Supremely patient in the midst of all the noise and disruption, Maia removed all her rings and scooped up the lotion, coating her palms so they glowed phosphorescently, and Opal sniffled, her little lip trembling, but held her painful-looking hand out bravely to Maia - it was a great show of her unquestioning trust in the older girl, Sirius thought. Maia started massaging the little girl's hand between hers, kneading with her thumbs, ignoring the girl's squirms and discomfort, until Opal sighed softly, and relaxed in her chair, and her eyes went heavy-lidded as Maia continued to massage her from fingertips to elbow, her skin slowly returning to its normal pallor, her fingers unfurling, healthy-looking - tipped with glittering nail-polish. Maia finally picked up a tiny crystal phial, held it to the puncture-wound on Opal's finger, delicately squeezing, and collected the large, spiky-looking spores that had poisoned her. She capped the phial and neatly labelled it; as Maia scooped up the last of the lotion into another little jar, Opal frowned and peered closer at the spores.

"No touching anything in the house, Opal, until we tell you it's safe to," Maia warned her.

"Alright," Opal sighed, glancing at her hand, which still shimmered from the residue of Maia's balm.

"You can wash your hands now. With soap, Opal," Maia said, and Opal smiled brightly and said, "Thanks, Kreacher!" when he slid a footstool beneath the sink so she could reach the tap. Opal smiled, did as she was told, humming contentedly to herself in the sunshine streaming through the window, lifting her tiny nose to scent the herbs potted on the sill, then gathered Loki the mouse back into her hands, before trying to edge her way onto a chair at the kitchen-table, leaving Maia shaking her head as if wondering why she had bothered.

"Maia - what have you done to your hand?" Remus asked suddenly. Sirius initially thought Moony meant her left hand, her thumb and forefinger marked with delicate henna tattooing; but, no, Sirius saw quickly that a phosphorescent glow came, not from the lotion as he had thought, but from her. Her right hand was scaled, and glowed iridescently. One of her fingers was black with bruising beneath the shimmering light, another was wrapped in a plaster, which she changed deftly, revealing a semi-healed puncture wound.

"It's not contagious," Maia reassured them, gazing at her hand as if seeing it for the first time, and only remotely interested. She slipped her rings back onto her fingers. One featured a tiny lifelike lizard; another, a Native American-style thunderbird, and a third held a large, round misty aqua stone. "It was all the way up to my neck in January; as long as I don't aggravate it, I should have it cleared up by October."

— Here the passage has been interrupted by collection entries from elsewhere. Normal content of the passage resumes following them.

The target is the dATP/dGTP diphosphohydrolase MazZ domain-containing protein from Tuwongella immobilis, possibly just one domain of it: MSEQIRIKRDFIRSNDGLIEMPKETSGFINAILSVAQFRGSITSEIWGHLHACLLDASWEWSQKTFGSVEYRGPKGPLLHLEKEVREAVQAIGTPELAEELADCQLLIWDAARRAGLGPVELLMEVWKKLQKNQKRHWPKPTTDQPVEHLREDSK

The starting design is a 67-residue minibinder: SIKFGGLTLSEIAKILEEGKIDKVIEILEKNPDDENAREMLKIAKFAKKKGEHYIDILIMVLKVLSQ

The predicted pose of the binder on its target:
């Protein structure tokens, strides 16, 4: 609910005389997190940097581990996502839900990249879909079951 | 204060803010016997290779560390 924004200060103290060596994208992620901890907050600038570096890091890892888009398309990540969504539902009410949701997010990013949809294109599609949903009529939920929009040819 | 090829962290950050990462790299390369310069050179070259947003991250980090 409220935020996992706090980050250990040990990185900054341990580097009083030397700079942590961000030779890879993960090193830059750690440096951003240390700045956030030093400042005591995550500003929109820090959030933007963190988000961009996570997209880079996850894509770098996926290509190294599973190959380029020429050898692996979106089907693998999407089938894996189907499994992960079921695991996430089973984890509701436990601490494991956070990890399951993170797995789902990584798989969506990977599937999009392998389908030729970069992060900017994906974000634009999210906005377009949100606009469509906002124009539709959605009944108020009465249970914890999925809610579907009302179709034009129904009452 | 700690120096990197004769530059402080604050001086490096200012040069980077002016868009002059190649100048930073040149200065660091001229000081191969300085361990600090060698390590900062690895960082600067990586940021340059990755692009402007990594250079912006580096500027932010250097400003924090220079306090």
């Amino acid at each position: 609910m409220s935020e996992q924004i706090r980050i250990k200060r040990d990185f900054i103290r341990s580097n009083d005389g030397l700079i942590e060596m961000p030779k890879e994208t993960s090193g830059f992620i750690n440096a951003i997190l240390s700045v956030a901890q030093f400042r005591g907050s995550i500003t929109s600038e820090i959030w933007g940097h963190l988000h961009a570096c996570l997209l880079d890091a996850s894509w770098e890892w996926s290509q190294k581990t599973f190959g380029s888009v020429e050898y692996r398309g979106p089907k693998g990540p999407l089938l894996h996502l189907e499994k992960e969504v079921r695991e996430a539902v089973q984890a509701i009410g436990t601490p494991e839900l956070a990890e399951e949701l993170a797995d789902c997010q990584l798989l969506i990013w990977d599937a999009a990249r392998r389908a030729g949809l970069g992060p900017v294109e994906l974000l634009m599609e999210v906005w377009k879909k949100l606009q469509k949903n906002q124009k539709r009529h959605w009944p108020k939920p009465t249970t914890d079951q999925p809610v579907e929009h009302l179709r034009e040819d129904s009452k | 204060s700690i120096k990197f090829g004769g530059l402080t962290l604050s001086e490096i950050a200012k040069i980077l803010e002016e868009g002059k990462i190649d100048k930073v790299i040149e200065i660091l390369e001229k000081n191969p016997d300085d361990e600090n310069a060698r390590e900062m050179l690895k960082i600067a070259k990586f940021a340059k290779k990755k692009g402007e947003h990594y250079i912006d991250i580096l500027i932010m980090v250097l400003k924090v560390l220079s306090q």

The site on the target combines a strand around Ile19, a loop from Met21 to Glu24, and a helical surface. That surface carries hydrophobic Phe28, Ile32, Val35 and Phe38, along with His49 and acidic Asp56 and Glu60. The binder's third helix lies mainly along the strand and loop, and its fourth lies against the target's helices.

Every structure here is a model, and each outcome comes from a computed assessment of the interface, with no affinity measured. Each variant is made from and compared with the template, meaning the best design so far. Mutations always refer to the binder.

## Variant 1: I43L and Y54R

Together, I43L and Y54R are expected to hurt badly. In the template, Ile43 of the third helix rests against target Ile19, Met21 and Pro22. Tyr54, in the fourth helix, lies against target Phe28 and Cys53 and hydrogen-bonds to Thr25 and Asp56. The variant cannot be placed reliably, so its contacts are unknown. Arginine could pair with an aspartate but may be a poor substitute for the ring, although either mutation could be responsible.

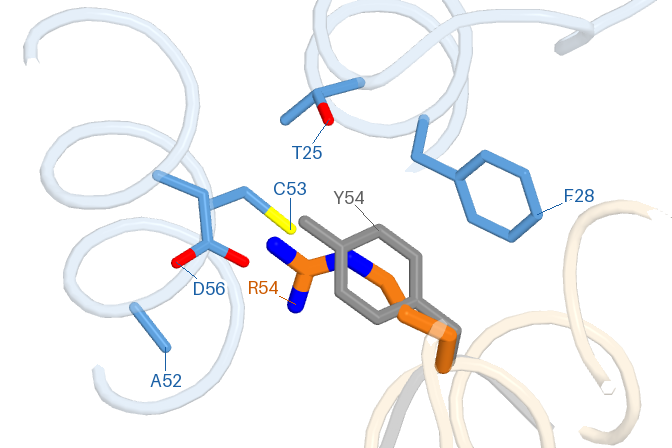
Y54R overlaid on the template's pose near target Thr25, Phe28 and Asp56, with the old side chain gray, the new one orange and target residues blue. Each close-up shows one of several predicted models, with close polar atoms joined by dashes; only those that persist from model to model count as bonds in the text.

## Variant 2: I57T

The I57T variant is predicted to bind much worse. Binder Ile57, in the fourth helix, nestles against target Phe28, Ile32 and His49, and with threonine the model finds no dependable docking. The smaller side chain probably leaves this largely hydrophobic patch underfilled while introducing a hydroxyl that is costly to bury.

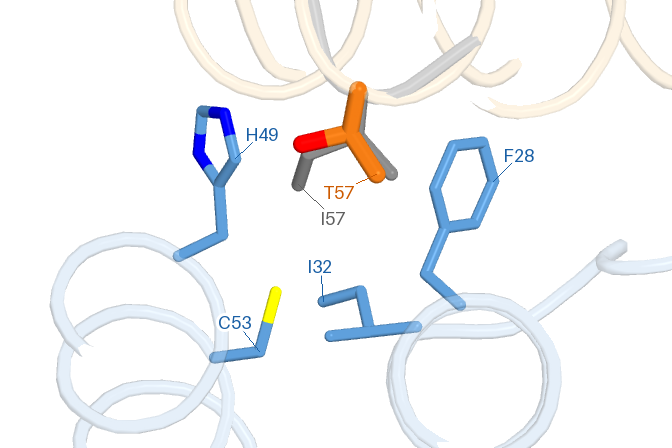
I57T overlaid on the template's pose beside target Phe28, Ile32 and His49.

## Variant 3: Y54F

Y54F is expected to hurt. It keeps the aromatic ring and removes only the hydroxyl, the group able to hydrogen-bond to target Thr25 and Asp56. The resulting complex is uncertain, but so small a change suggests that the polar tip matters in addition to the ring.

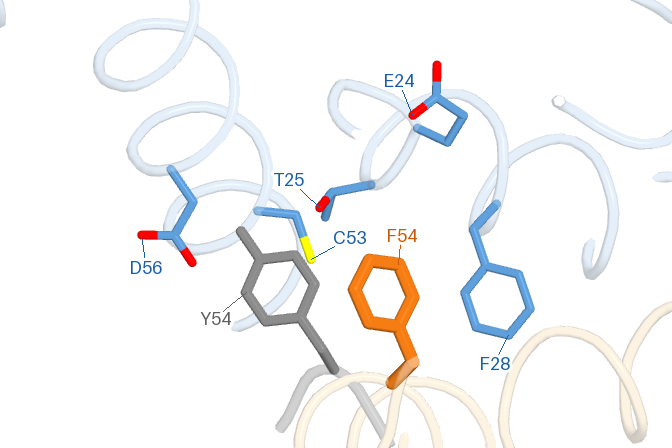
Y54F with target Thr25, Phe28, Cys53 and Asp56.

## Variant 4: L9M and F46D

"What happened?" Sirius asked, unsure whether to be concerned or amused.

"I miscalculated," was all she offered, and Rigel grinned over his shoulder. "It doesn't bother me; I rather like it."

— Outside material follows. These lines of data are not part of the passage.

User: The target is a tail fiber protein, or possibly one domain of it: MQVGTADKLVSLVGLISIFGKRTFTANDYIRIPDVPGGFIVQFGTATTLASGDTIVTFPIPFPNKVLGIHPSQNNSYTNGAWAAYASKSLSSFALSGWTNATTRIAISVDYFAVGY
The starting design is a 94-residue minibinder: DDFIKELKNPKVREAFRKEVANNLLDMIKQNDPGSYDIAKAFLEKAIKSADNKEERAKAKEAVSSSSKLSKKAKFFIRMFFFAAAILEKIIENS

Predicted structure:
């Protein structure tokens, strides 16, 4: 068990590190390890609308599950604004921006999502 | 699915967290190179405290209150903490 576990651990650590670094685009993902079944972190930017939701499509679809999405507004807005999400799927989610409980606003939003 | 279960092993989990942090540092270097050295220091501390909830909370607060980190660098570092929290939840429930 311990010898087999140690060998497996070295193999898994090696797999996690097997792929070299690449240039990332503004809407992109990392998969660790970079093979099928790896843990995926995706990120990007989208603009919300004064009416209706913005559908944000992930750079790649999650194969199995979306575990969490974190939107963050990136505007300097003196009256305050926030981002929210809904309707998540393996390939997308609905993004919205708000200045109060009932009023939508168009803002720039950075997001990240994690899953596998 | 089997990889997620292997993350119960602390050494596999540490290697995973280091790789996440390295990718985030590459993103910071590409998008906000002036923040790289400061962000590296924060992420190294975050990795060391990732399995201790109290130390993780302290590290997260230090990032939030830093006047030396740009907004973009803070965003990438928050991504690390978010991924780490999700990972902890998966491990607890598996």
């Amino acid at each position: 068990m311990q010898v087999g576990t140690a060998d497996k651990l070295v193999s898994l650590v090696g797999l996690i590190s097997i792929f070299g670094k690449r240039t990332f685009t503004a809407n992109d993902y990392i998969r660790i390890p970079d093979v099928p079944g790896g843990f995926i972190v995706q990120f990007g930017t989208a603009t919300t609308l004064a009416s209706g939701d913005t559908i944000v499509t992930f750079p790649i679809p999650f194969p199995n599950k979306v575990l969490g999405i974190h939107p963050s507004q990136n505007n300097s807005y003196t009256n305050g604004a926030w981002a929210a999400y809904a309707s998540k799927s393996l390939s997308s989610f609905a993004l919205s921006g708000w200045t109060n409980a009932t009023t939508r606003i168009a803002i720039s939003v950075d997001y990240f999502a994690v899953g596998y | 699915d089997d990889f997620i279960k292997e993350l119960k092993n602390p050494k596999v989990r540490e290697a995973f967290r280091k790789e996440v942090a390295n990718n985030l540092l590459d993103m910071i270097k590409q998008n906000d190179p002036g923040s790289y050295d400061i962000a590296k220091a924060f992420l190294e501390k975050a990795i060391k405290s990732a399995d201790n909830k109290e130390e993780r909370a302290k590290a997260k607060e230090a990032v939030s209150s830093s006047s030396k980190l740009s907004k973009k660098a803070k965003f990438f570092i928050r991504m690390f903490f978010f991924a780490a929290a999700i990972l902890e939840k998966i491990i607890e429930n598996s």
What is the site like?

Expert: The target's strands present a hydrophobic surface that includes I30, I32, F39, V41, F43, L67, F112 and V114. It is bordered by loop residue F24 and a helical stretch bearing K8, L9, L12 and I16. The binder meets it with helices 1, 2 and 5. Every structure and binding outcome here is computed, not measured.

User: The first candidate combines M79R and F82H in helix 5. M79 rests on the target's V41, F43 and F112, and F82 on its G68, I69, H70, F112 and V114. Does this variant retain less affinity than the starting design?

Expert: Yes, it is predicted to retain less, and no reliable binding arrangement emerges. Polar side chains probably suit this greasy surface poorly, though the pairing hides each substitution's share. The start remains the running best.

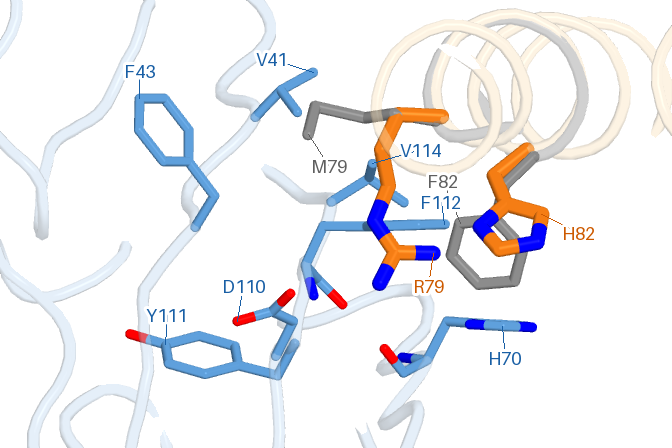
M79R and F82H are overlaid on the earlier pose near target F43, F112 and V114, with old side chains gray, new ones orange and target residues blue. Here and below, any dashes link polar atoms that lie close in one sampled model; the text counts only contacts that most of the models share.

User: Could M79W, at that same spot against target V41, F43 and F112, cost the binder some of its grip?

"And it changes colour with her mood," Opal beamed, giggling; Maia scooped her up and lifted her into a chair beside hers.

"Tell me you've not been using the house-elves to conduct your experiments," Remus said, frowning at Maia.

"Uncle Remus! How dare you insinuate such a thing?!" Rigel gasped, looking horrified, as he helped levitate more plates and bowls on the table, dishes Sirius had never seen before, as fragrant as they were vibrant.

"House-elf physiology is entirely different from human!" Maia said, giving Remus a reproving look. "On an unrelated note, they're spry."


A.N.: I hope you still like her! And the addition of her little brother and adopted sister! Because I couldn't write out Opal.